Да что ж это такое, ведь живая она, живая; склонила голову к плечу, почти улыбается. Тени плясали на ее лице, и даже на расстоянии Стась чувствовал ее тепло. Не мертвые они; это он ошибся временем, шагнул не туда.
– Я хотел попросить… локон ваших волос, пани Ирена…
Смешался совсем, голос потерял. Девушка серьезно кивнула, велела «почекать» и скользнула по коридору себе в комнату. Вернулась через несколько минут, в руке – маленький тряпичный мешочек; в таких, кажется, образки носят.
– Он вернется, пани Ирена, – сказал Стась. – Куда ж он денется. Я к вам из тумана вышел, вот и он… выйдет.

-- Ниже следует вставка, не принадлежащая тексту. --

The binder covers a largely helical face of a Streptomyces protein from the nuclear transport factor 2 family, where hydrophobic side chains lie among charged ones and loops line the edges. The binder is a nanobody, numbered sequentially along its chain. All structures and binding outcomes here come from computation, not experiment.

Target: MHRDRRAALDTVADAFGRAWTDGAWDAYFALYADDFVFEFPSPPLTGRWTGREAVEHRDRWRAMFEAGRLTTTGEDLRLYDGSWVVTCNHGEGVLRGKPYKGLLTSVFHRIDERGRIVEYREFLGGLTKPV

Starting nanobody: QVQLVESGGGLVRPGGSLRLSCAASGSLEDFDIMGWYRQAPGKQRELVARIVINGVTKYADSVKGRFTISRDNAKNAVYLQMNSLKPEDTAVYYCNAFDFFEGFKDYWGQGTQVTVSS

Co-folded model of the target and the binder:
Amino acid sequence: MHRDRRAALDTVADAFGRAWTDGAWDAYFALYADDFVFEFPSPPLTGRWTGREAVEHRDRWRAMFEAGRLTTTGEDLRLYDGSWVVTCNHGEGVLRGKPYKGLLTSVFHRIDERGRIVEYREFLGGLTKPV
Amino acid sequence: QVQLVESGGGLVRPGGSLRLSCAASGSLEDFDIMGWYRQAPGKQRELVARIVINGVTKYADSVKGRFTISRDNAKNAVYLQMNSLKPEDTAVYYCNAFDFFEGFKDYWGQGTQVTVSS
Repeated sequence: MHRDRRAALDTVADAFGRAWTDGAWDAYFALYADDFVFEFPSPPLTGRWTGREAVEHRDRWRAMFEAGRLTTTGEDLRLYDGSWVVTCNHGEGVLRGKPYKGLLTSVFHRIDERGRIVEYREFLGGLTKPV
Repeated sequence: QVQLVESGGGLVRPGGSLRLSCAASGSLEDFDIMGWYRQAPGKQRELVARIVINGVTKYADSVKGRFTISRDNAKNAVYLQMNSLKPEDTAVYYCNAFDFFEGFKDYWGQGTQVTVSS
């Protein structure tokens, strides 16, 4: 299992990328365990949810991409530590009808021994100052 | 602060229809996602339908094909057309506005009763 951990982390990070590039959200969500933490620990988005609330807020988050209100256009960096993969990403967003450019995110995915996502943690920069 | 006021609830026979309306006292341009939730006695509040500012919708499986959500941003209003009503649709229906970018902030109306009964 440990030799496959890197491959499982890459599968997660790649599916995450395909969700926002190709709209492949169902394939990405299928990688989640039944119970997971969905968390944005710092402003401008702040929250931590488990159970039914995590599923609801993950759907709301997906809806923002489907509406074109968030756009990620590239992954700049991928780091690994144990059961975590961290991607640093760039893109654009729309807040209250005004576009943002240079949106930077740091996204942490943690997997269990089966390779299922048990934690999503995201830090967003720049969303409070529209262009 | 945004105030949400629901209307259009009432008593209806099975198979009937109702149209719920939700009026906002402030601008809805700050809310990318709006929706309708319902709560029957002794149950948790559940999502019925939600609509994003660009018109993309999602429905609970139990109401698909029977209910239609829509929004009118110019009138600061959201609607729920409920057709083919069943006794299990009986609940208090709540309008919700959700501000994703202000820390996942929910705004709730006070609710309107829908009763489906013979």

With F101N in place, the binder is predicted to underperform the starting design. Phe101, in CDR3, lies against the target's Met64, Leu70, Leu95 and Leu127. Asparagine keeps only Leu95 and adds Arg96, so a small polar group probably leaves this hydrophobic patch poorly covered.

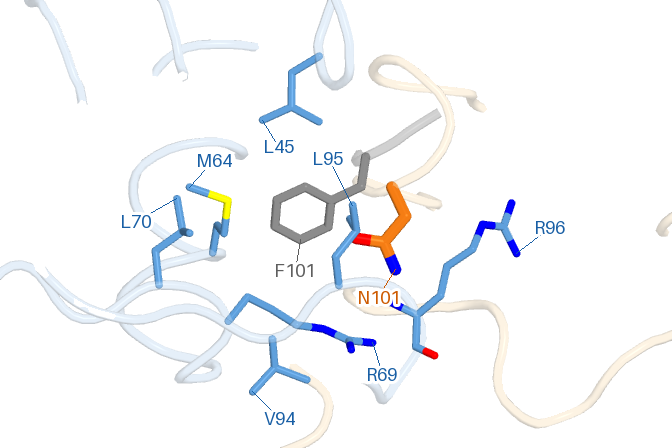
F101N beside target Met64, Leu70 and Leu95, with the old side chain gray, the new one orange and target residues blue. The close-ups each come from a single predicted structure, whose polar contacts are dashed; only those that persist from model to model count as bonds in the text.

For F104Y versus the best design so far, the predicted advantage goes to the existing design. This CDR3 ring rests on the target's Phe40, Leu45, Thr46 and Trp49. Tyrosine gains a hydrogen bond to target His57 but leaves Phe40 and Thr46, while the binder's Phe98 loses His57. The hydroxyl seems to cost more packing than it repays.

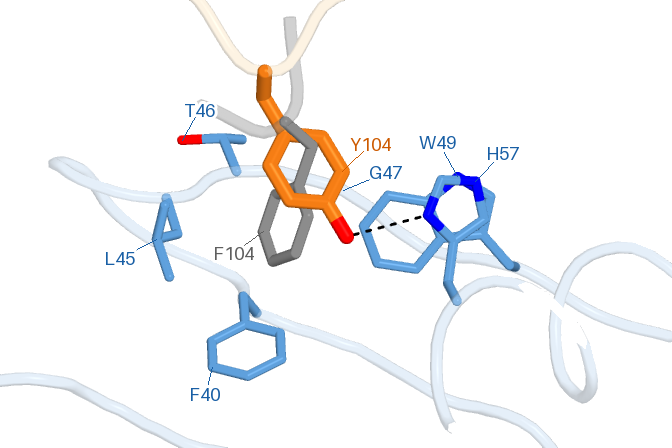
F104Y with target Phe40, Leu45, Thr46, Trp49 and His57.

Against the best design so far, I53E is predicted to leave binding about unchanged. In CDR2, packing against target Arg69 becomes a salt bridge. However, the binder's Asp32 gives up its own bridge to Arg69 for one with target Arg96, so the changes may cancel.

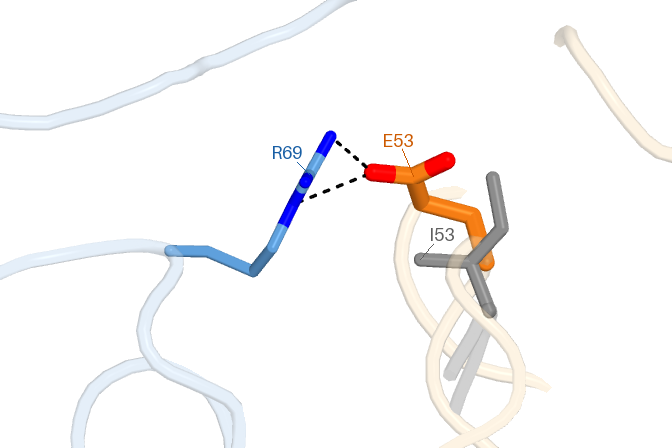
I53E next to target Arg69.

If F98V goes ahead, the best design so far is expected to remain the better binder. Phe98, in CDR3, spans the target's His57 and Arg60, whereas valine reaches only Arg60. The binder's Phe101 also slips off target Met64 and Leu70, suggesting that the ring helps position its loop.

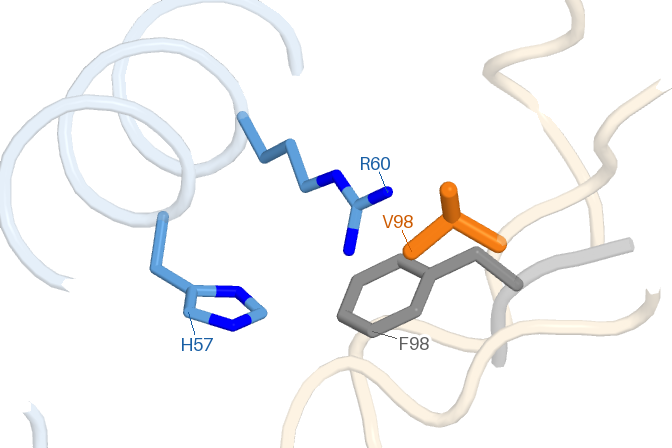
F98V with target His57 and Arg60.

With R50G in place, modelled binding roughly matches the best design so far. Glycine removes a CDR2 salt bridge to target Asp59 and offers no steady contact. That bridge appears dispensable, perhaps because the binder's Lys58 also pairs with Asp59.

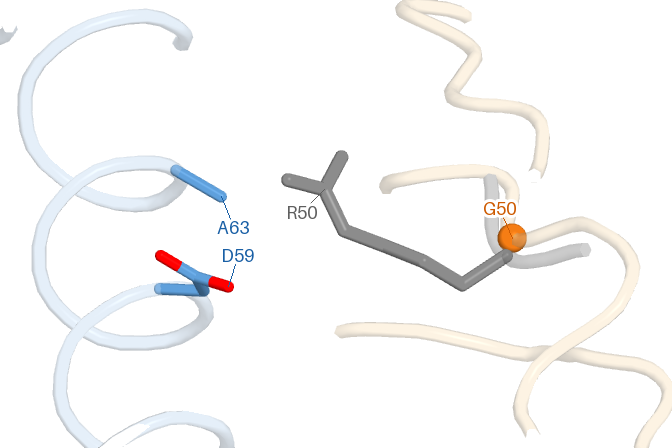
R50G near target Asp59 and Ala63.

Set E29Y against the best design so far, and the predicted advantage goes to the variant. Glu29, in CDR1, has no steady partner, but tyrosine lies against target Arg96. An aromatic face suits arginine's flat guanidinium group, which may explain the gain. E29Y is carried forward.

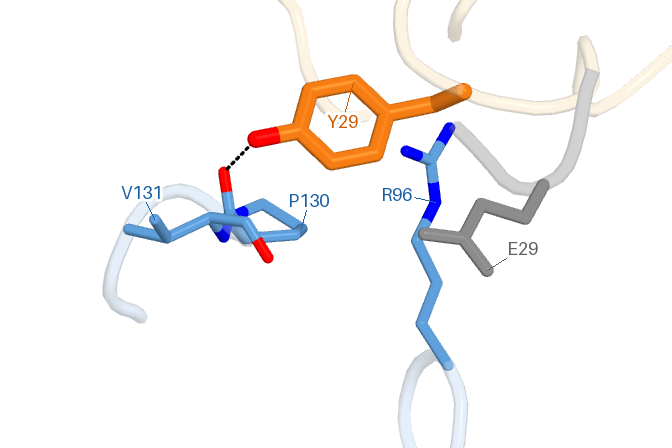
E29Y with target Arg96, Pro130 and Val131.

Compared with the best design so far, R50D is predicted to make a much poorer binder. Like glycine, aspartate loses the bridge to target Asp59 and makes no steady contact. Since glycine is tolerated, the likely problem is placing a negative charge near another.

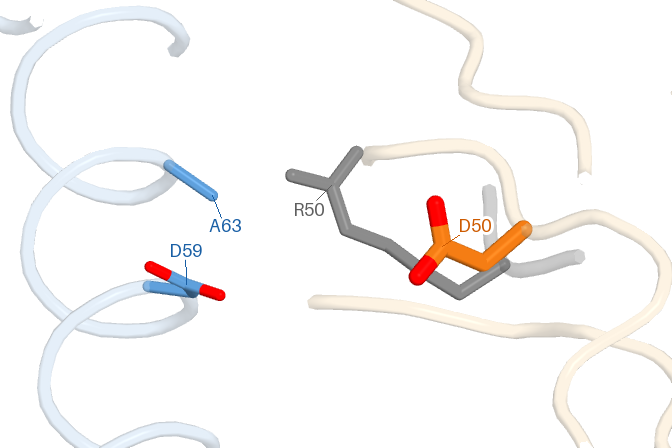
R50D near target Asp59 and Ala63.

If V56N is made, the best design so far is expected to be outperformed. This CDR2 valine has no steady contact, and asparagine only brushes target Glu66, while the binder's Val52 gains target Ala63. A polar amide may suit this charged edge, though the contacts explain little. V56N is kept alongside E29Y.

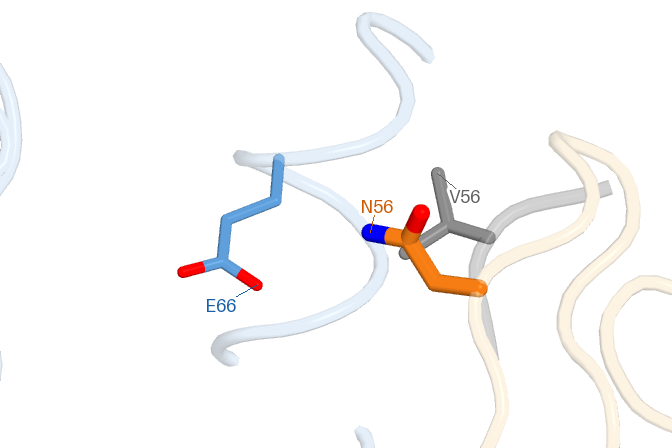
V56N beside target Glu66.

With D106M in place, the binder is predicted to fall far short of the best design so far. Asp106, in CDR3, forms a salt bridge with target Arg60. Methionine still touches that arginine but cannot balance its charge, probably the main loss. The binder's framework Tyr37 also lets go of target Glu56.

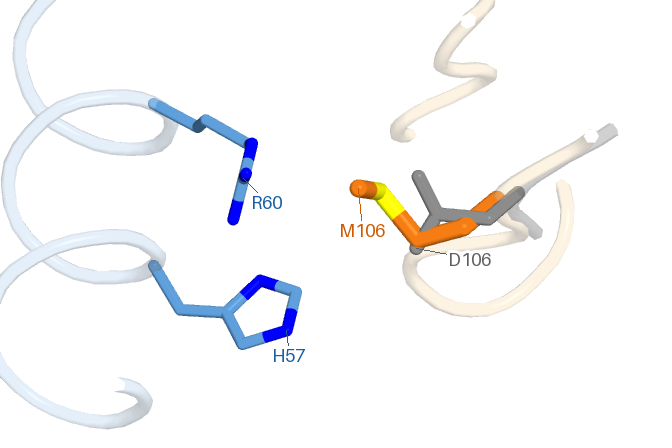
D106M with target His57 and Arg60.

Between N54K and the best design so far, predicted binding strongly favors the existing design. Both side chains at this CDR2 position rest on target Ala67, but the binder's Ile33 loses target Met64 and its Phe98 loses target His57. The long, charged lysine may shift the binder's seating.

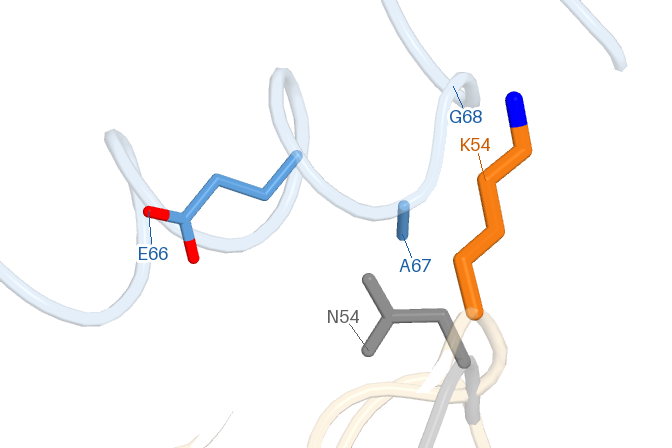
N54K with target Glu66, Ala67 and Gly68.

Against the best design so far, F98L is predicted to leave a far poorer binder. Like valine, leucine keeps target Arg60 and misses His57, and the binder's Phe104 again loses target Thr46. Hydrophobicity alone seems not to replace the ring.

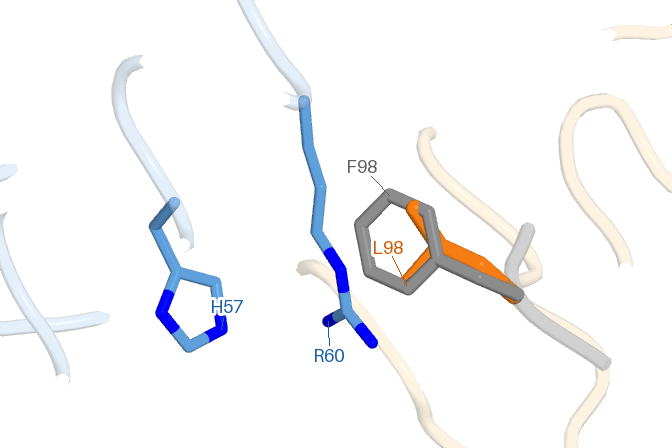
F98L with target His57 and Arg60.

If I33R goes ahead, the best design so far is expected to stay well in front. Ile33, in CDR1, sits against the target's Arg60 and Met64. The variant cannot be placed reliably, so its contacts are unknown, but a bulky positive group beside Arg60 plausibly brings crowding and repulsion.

Я бы…
Закусил губу; а она улыбалась, и пока Стась спускался по полутемной лестнице и выбирался на улицу, путь ему освещала ее улыбка.
Часовня была во дворе; слуга не стал его провожать, только вывел на порог и велел идти и не оборачиваться.
Стась толкнул заскрипевшую дверь, вошел.
Светлый, чуть стыдливый лик; цветы, лампадки, крошечные пляшущие огоньки.
Он неуклюже опустился на колени. Здоровой рукой прижал к груди тряпичный мешочек и, собирая слова, как рассыпавшиеся бусины, медленно начал молиться.
Он не хотел слышать, как прокричит петух; чувствовать, как за дверями часовни дрогнет, рассыплется в пыль, развеется усадьба Дашкевича.
Стась сперва ощутил холод, потом боль – и от холода и боли проснулся. Он заснул прямо в часовне – старой, с темными пятнами от сорванных икон, затянутой паутиной. Осторожно сел, поглядел на прорезавшие темноту утренние лучи. Солнце…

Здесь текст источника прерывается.